Ничем помочь старухе они не могли. Молча покинули опустевшую деревню, направились вниз по холму. По всей долине у горизонта еще над несколькими холмами клубился дым. Когда стемнело, девушки сгрудились в кучку под деревом, но в ту ночь никто из них почти не сомкнул глаз.
На следующее утро они снова были в пути. Чувство голода у Ливии пропало. Стоило вспомнить тот запах, ее тотчас начинало мутить. Постепенно девушки стали все чаще натыкаться на следы военных действий. То на лежащий у обочины перекореженный армейский грузовик с громадной воронкой в том месте, где ему в бок попал снаряд; то вдруг на раскиданные рамы пулеметов и пустые ящики из-под патронов; то на изрешеченный пулями труп привязанного к дереву обнаженного человека, оставленного на добычу птицам и лисам. Лишь когда у Абелины начали от голода подкашиваться ноги, они решились постучаться в одну из дверей. Удивительно, но им дали поесть, — женщина провела их в кухню и дала немного вареного риса. Ливия от души благодарила ее: видно было, что женщина и сама пробивается впроголодь, к тому же и прохожих кормить было рискованно из-за учиняемых немцами расправ.
Женщина отмахнулась от благодарственных слов.
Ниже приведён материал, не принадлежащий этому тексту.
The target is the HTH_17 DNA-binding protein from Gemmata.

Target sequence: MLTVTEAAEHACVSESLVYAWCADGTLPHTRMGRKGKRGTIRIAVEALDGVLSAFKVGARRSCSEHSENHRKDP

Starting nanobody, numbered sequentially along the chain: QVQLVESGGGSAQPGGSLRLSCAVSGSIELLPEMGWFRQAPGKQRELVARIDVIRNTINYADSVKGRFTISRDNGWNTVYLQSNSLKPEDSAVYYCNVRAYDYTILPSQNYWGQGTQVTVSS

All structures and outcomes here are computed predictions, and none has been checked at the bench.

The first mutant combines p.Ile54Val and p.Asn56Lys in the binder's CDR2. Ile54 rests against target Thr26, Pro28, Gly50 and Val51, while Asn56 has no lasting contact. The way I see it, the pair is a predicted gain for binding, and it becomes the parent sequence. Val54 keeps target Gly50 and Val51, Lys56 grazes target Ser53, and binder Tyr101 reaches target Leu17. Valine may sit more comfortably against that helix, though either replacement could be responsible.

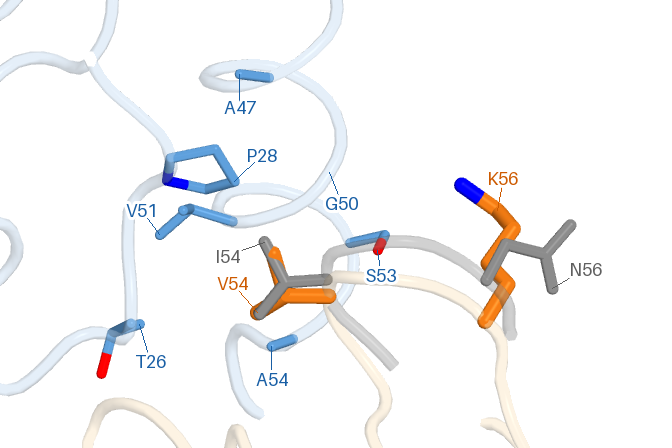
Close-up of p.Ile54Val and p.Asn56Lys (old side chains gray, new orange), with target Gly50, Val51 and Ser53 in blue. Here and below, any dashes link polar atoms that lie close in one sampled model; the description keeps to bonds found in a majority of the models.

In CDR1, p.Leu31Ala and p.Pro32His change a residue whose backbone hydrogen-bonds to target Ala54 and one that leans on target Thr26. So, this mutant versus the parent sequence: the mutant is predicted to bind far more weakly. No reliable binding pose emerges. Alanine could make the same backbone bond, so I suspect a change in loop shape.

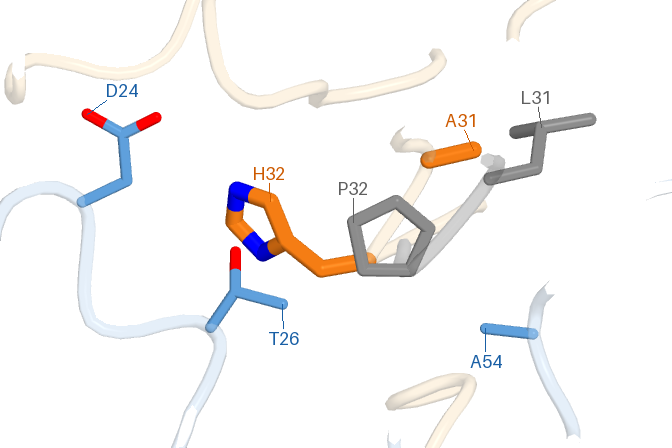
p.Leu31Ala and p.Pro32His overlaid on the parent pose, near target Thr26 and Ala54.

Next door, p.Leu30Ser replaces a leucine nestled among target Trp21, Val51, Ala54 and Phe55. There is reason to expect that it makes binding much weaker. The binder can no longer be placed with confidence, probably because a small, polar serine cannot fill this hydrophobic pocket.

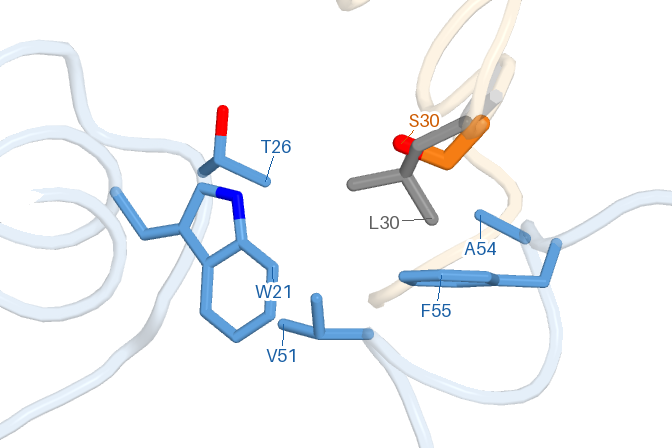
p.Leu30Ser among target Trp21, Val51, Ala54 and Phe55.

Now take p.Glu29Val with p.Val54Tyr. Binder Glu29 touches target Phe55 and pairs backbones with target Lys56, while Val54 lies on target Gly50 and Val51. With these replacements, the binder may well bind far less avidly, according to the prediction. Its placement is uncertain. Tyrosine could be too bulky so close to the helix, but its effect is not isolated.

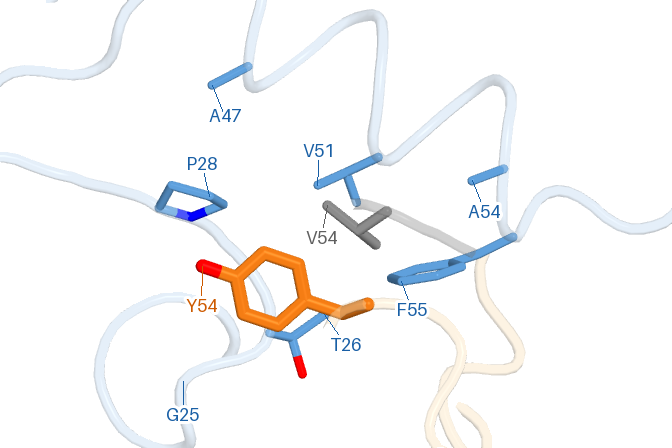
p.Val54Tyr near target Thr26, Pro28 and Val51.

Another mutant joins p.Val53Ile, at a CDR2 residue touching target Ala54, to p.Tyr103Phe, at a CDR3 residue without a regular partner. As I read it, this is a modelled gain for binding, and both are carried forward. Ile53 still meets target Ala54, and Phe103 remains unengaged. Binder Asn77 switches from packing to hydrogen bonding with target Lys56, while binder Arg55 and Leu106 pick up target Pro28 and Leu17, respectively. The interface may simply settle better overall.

— У меня сын воюет в России, — сказала она. — Если я не пущу вас на порог, может, и его там не пустят. А накормлю вас, тогда, может, Господь позаботится, чтоб и его там кто накормил.
Ночью Ливия сидела и, думая, что это летняя гроза, смотрела, как южнее над горизонтом небо озаряется вспышками. Но, решив, что по виду вспышки на молнию не похожи, поняла: это перестрелка с обеих сторон у линии фронта.
На другой день впереди на дороге показалась колонна бронированных немецких машин, и девушки решили не рисковать и пойти в обход. Безнадежно сбившись с пути, они целый день проплутали в глубокой лощине, не сумев даже вернуться на тропу, с которой свернули в сторону всего на несколько метров.
Теперь дорога шла в гору. Руки и ноги у Ливии стали будто свинцовые, голова отяжелела и кружилась. По Абелине было видно, что ей и того хуже. Кожа блестела от пота, она брела шатаясь с блуждающим взглядом. Ливия шагнула к ней, чтобы подхватить за руку, и в этот момент Абелина споткнулась и упала. Ливия пощупала ей лоб: та вся горела. Вероятно, начался очередной приступ болезни. Подошла Рената, поддержала Абелину с другой стороны, но передвигаться теперь пришлось еле-еле, Абелина тяжело повисла у них на руках.